二人で並んで歯を磨いて、その間も玉地はうつらうつらとしていた。


口をすすいで、ふらついている玉地の背を支えながらベッドに転がすと、横になった赤い顔の玉地が何をいうでもなくぼやっと私を見つめた。


ベッドのギリギリまで寄って私の方に身体を傾けている姿を見て、私はマスクを着けたまま玉地の寝るベッドに一緒に寝そべる。


「…ふゆたろ、うつっちゃうよ」


ころりと私の方に向き直った玉地が閉じかけの目で見つめてくる。


「いいよ」


眠気に抗わず、私は目を閉じた。


「…ありがと」


「うん」


「…ね、ふゆたろ」


「なぁに」


目を閉じたまま応える。


「明日、おじや食べるね。

おいしそう」


「…よく気付いたね」


「ふふ。まあね」


「…」


「…ふゆたろ、」


「なによ、寝ろよ」



「りんご、反対口のスーパーまで買いに行ってくれたの?」


「……あぁ、うん。私の家では病気にはりんごだから。」


玉地の家は大都市の中心すぎて、生鮮食品を扱う店がすぐ近くにはない。

というか手軽なスーパーがない。


「そっかぁ、ありがと。

おいしかった」


「ん」


ずりずりと近寄って私の胸元に顔を埋めくる玉地を静かに撫でると、暖かい体温に私も更にうとうとしてくる。
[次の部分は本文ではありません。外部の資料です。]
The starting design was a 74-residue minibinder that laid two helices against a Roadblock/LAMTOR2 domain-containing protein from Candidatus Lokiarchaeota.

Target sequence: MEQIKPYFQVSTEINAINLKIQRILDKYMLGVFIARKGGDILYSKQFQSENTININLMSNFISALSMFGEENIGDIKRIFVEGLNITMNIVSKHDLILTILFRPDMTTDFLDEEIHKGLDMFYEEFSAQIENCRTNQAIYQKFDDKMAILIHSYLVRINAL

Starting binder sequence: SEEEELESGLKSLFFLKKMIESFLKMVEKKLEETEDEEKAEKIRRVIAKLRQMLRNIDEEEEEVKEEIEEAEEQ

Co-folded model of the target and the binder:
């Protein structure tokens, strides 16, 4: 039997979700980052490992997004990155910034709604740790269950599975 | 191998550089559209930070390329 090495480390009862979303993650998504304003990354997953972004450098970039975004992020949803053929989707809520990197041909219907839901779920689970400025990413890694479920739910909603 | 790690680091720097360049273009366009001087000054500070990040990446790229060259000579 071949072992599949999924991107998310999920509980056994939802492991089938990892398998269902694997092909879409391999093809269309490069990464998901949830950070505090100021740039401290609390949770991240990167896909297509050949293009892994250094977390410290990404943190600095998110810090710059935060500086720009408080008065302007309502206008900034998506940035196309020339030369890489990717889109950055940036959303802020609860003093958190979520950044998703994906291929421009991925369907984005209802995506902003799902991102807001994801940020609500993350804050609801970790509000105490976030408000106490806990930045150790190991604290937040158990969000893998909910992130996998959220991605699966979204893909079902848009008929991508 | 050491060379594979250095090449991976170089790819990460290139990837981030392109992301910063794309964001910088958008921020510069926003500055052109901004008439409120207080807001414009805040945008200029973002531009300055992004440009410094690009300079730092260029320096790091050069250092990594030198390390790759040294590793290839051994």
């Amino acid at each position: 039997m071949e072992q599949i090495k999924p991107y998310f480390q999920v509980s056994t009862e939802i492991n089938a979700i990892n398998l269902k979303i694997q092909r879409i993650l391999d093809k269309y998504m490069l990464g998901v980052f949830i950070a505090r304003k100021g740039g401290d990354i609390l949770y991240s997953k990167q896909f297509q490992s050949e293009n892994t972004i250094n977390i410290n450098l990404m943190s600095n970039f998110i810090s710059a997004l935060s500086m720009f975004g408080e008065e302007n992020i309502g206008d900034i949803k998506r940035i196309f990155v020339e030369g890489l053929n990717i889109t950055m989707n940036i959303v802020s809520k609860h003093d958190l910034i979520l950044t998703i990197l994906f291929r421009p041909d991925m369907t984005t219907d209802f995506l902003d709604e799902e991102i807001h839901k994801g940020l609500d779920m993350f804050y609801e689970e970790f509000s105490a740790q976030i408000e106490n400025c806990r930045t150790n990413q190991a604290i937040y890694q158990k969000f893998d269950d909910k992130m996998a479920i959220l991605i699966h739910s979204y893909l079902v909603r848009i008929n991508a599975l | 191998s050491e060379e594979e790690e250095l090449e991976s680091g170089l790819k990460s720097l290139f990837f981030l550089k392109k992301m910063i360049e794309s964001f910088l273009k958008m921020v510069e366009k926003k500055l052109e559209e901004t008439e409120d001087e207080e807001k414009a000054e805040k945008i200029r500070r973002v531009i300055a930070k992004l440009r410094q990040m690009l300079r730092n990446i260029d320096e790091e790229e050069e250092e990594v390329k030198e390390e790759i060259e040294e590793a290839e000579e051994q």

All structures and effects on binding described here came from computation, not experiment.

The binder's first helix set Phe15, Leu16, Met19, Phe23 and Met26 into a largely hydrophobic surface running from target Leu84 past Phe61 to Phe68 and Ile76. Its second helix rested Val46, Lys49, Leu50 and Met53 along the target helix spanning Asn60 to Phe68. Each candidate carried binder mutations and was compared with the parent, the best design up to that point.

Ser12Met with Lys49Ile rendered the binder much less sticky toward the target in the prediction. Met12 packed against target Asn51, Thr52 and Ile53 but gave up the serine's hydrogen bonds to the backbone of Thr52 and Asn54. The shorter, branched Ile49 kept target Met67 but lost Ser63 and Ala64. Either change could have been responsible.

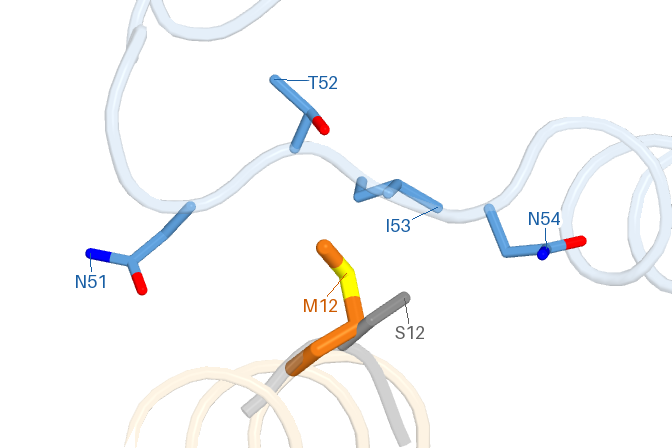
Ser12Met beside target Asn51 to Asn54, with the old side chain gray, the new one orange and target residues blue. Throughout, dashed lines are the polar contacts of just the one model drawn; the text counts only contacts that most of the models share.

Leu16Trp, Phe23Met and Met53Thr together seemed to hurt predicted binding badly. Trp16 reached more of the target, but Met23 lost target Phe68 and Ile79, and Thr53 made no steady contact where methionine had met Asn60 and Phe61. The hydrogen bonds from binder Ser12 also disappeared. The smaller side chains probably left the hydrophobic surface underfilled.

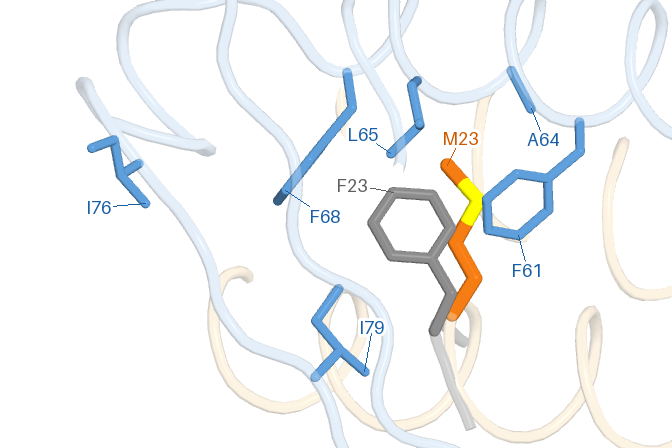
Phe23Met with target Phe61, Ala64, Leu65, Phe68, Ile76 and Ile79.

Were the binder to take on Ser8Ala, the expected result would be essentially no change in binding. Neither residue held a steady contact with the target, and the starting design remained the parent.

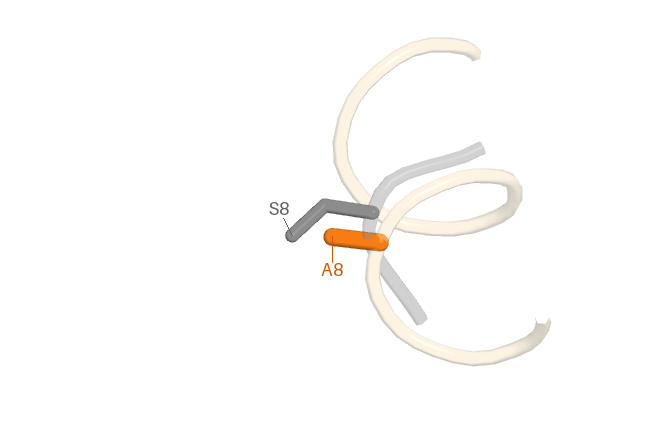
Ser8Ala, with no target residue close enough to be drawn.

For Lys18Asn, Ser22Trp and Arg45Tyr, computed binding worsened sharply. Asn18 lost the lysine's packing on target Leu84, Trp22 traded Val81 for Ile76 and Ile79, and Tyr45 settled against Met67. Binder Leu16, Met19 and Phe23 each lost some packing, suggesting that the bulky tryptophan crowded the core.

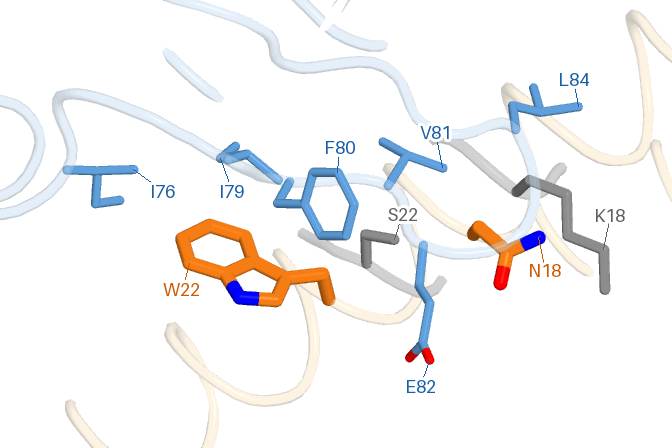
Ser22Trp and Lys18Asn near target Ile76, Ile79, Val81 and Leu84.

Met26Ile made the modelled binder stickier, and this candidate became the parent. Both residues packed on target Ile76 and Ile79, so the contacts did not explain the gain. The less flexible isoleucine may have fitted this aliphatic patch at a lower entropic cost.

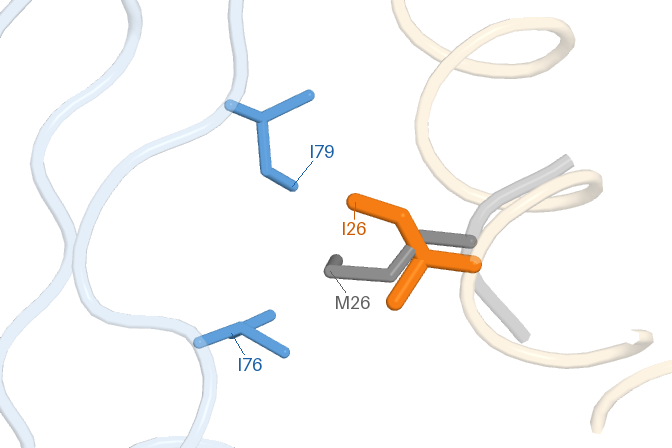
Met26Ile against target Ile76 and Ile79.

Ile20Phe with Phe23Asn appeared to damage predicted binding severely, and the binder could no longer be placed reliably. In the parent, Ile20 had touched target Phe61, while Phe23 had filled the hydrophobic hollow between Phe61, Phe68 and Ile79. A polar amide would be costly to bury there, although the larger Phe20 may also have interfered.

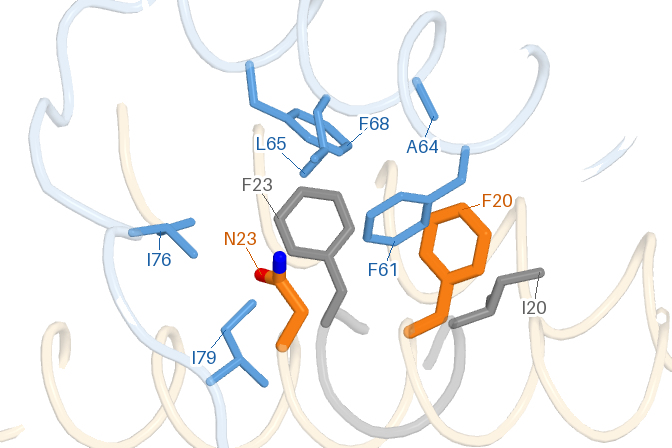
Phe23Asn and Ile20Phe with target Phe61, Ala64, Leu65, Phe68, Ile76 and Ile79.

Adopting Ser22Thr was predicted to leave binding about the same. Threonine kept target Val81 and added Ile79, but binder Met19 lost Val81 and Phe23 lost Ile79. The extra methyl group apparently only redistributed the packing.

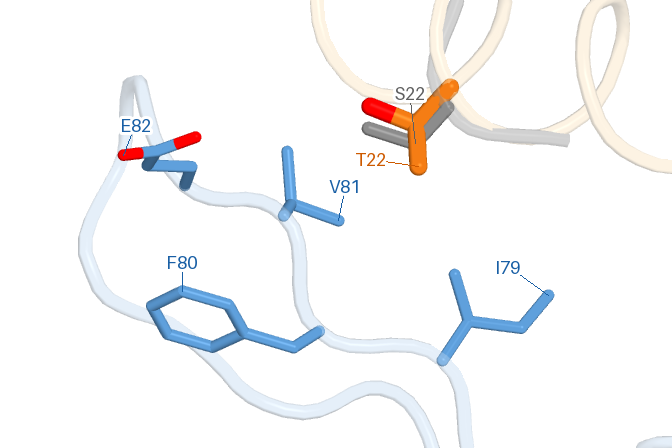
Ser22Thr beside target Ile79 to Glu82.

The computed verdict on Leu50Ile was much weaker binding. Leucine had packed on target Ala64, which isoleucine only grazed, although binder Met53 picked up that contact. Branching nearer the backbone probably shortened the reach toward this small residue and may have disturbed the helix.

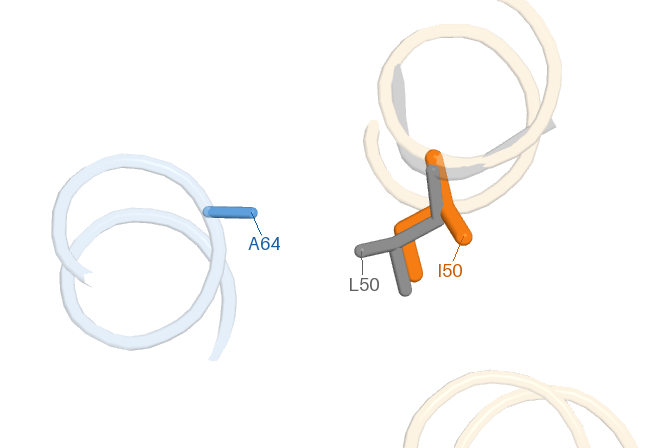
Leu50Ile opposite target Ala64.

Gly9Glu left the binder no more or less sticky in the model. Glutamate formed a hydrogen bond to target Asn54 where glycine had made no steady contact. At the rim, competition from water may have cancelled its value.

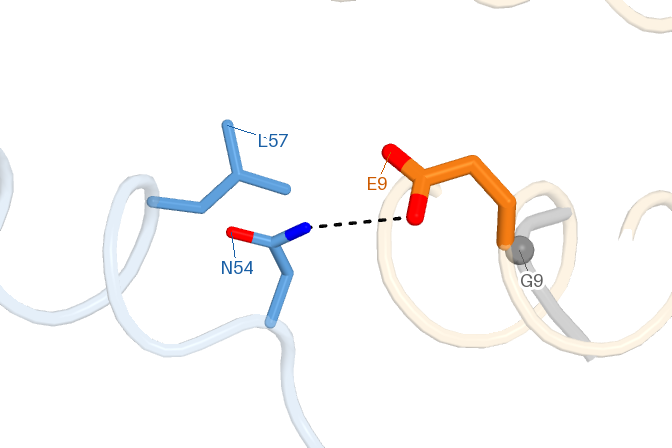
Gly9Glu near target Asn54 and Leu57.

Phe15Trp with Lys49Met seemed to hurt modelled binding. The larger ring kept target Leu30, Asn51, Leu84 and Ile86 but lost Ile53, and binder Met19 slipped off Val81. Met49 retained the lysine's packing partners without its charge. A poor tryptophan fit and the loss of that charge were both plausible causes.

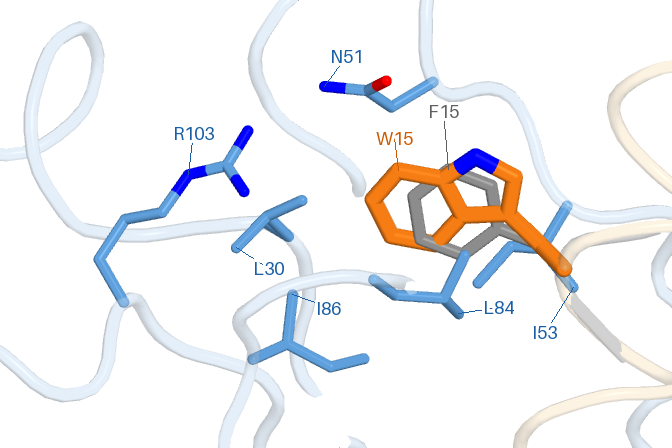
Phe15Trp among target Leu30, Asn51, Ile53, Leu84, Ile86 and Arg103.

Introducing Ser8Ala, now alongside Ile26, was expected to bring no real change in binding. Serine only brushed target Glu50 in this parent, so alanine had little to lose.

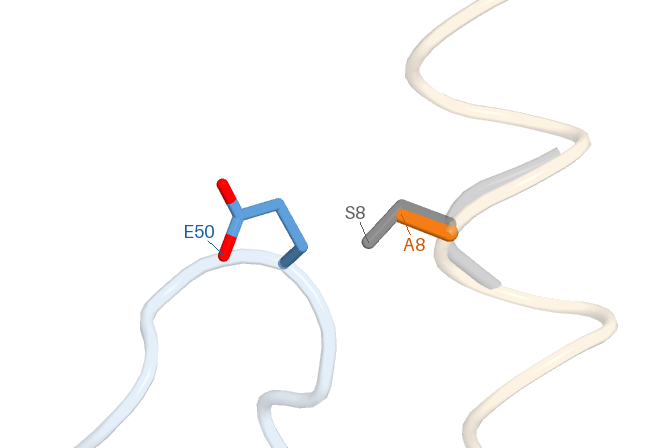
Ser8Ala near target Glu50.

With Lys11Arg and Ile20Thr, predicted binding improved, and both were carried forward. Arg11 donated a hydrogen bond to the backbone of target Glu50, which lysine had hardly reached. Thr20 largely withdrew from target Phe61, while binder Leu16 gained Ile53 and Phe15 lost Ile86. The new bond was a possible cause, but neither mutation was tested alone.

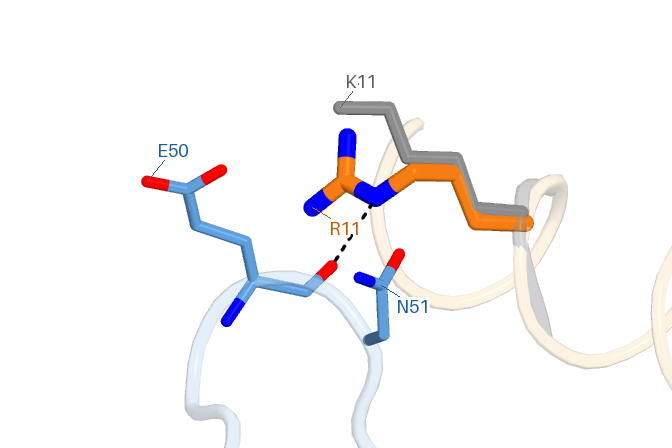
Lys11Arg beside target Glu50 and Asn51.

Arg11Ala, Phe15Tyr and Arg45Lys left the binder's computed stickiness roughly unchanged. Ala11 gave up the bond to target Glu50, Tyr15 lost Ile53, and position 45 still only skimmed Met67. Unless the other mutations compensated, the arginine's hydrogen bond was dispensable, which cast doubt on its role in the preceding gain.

眠りの狭間で頭を撫でる手がゆっくりとしてきたころ、また玉地が口を開いた。


「…ふゆたろ、


きみなんで別れたの」


手が止まり、玉地の頭に顎を乗せる。


何故か眠気は残ったまま、それでも顔は見れないし、見られてはいけないと思って、胸に玉地の頭を抱き込んだ。


「んーー」


目を閉じたままゆっくりと柔らかなねこっけを撫でつつ、億劫に感じながら、口を開いた。


「葵くんといても、たぶん幸せになれないから。

私も、葵くんも」


「…ふうん」


玉地が目を開けているのか、わからないけど、その声は眠りの狭間にあることは分かった。


「…ふゆたろは、幸せになりたいのか」


「あたりまえじゃん」


「今は幸せじゃないの?」


「幸せだよ。すっごく。」


「…彼氏といたときは幸せじゃなかったの?」


「…幸せなこともあったけど、葵くんとの時間を私は大切にできなかったから。

大切だと、どうしても思えなかったから」


「そっかぁ」


「…んなら、しかたないかぁ」と呟いて、少しすると寝息が聞こえてきた。

重い瞼を少し持ち上げて胸元を見下ろすと、平和な顔ですやすやと眠るいつもより幼げな顔が見えて、その頬をつついてみた。


少し眉のよったおでこに口づけて、息苦しくないように少しスペースをあけた。

でも、人の体温があることが分かるように。


1人を苦に思わないこの男に、少しでもこの体温の愛しさをすり込めるように。